Good intentions sprout like weeds in January. It’s time to clean the pantry and start the new year with tidy shelves of healthy food. In 2025, nutritious ingredients will be organized in their proper place. 

When I was growing up, groceries went into kitchen shelves that also held dishes, pots, serving bowls, baking utensils and paper goods. The tiny freezer compartment at the top of the refrigerator was only big enough to make ice and store ice cream. 

There was no need to clean out the shelves in January because they were cleaned out weekly. I shop weekly but consistently buy more than needed. My pantry overflows. Fitting foods into my freezer has become a challenging puzzle.
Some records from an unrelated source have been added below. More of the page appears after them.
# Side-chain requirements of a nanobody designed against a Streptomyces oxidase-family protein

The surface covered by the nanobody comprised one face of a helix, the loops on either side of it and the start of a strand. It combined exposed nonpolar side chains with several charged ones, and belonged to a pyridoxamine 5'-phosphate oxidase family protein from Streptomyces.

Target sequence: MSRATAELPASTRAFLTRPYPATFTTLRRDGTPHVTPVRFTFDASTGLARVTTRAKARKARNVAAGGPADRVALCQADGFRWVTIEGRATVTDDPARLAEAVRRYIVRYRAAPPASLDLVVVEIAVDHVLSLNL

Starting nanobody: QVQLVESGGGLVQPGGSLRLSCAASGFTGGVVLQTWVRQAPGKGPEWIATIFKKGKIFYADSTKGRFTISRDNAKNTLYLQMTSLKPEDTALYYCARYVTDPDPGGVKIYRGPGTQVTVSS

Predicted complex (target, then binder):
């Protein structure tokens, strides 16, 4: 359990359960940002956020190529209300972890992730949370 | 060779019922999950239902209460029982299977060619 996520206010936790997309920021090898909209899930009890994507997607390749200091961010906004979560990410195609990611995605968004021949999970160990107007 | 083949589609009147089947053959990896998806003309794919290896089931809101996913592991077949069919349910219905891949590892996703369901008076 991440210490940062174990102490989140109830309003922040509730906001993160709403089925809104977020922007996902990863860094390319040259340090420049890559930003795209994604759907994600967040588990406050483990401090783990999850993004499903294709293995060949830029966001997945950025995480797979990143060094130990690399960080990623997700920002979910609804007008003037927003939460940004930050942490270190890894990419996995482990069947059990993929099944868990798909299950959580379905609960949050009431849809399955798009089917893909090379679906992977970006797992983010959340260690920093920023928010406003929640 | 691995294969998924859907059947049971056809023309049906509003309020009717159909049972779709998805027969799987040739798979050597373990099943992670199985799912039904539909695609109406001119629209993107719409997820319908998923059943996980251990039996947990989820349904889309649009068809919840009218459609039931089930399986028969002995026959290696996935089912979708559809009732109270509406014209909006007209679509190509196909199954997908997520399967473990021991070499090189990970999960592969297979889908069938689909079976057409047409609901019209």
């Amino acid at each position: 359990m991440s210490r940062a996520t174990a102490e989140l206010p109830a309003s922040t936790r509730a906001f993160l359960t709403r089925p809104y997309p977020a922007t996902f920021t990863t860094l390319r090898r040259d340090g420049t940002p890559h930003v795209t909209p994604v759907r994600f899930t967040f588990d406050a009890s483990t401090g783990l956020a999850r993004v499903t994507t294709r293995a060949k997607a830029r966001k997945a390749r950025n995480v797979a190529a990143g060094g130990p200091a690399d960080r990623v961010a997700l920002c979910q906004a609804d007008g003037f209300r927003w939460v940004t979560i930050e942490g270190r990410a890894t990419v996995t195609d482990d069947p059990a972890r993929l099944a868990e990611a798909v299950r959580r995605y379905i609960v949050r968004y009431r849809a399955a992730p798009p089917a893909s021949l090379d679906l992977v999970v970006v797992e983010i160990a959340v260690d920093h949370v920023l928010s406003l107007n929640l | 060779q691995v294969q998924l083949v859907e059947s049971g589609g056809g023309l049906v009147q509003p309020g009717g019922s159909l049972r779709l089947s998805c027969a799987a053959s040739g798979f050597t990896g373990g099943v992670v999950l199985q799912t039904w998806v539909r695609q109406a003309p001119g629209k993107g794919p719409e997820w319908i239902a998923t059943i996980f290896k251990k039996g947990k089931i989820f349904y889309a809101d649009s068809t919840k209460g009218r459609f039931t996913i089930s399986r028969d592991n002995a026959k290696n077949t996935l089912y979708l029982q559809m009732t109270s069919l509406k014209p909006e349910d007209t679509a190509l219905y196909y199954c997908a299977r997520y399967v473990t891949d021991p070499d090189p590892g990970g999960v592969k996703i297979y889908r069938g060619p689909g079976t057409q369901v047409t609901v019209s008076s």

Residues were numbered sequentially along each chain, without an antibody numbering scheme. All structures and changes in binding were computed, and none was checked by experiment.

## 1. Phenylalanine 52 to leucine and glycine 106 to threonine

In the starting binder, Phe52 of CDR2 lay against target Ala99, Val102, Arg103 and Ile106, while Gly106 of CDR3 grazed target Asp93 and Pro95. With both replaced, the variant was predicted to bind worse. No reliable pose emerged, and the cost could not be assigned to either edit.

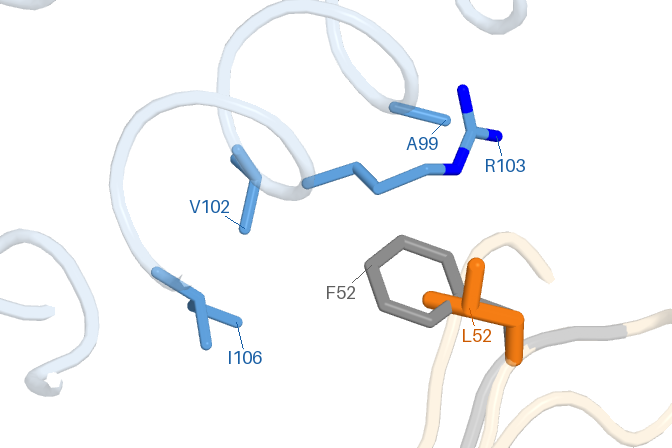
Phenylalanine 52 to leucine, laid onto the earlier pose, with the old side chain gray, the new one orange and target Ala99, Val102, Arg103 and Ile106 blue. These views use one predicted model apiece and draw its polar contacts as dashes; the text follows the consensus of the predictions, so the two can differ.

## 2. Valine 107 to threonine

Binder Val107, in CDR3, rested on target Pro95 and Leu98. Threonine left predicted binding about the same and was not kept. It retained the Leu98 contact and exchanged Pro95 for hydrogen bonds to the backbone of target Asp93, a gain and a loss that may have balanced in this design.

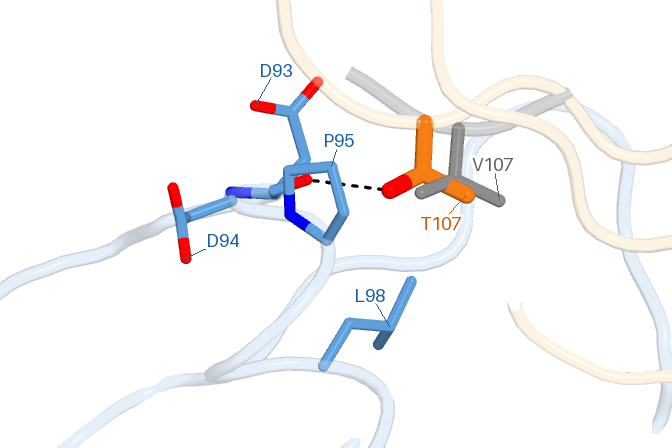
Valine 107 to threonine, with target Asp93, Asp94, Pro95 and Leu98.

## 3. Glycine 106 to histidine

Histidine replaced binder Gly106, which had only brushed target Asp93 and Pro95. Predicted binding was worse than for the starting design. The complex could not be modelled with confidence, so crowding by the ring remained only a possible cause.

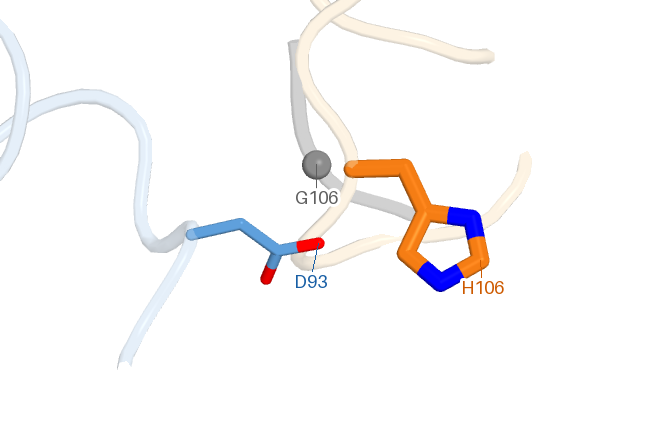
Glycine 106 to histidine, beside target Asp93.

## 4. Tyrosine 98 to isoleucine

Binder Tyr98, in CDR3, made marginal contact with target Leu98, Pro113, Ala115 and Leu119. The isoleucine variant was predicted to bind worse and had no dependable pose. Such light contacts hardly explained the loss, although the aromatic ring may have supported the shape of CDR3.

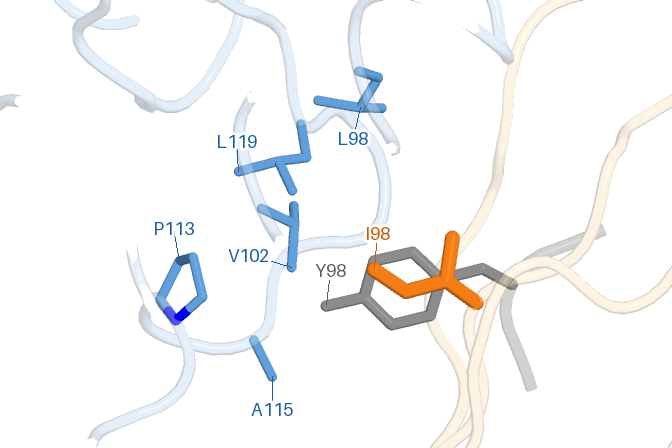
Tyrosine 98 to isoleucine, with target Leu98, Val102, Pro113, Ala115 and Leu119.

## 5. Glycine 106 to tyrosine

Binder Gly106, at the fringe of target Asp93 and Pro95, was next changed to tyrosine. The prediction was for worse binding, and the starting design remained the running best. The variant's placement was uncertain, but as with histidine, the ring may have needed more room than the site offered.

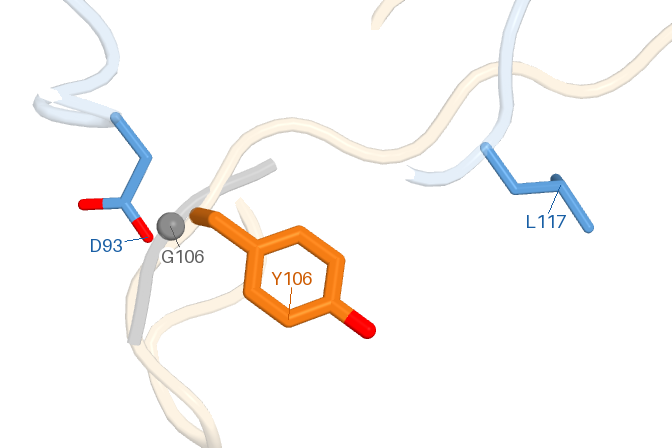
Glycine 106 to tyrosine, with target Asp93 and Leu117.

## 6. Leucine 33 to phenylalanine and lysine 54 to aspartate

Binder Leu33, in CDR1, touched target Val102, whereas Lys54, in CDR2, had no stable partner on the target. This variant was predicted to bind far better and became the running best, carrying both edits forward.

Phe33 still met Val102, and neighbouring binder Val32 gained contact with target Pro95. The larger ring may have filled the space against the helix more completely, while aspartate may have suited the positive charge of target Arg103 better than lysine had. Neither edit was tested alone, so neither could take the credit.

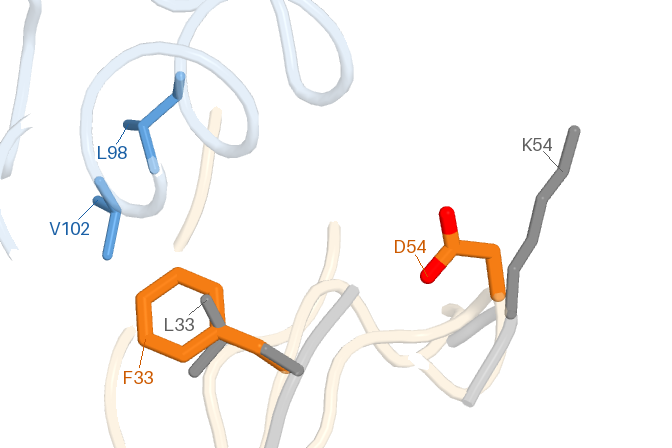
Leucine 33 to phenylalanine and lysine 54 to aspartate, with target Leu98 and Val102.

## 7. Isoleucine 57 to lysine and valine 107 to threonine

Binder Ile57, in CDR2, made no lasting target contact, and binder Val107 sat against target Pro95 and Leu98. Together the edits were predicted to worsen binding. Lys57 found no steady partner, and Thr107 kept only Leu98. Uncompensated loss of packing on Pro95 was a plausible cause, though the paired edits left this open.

Paper goods get relegated to the garage. 

A goldfish grows to the size of its container and our food supply does the same. I do not have a stand alone freezer in the garage or a walk in pantry. Imagine my food stash if I did have those spaces. How is it that, with so much on hand, we still declare there is nothing to eat. 

The kitchen is the heart of the home and our pantries are open 24/7. We have a fascination with the European style of buying fresh foods daily yet we are also seduced by the idea of having a year’s supply of goods in case of an emergency. 

Sometimes I challenge myself to use up and make do but there is comfort in a filled pantry. In 2020 the pandemic created panic over food shortages and brought to light unrealistic food insecurities. Most of us had excess food in our homes yet we cleared out store shelves and hoarded goods. 

Buying in bulk is the American way. Homeowners are adding a so-called Costco door connecting the kitchen to the garage. Massive supplies from the big box store get shoveled from the car through a hatch to the kitchen. At one time my family of six provided a good excuse for buying in bulk. Now my husband and I go to Costco as a fun outing. 

This excess buying brings me back to the necessity of cleaning out the pantry. “Alexa, clean the pantry” didn’t work like I had hoped. Why do I have duplicates of spices I never use? What possessed me to buy foods I don’t like? Do they even make this product anymore? 

Everything gets taken out and the shelves get wiped down. Efforts at efficiency include grouping items together and putting “soon to expire” foods up front. Duplicates might be given to a food pantry. Maybe I should make an inventory of what’s on hand.

A clean pantry leads me to purging the refrigerator. How long am I going to save a spoonful of this or a dash of that? Should I just combine those two bottles of mustard? What’s buried at the bottom of that freezer, how long has it been there and why don’t I ever label anything? Is freezer burn a good reason to pitch something? 

The pantry, refrigerator and freezer have been trimmed back and organized. The extra space tempts me to go forth and shop. Of course now I will only get what I need and everything will go in its designated place. After all, my new year is full of good intentions!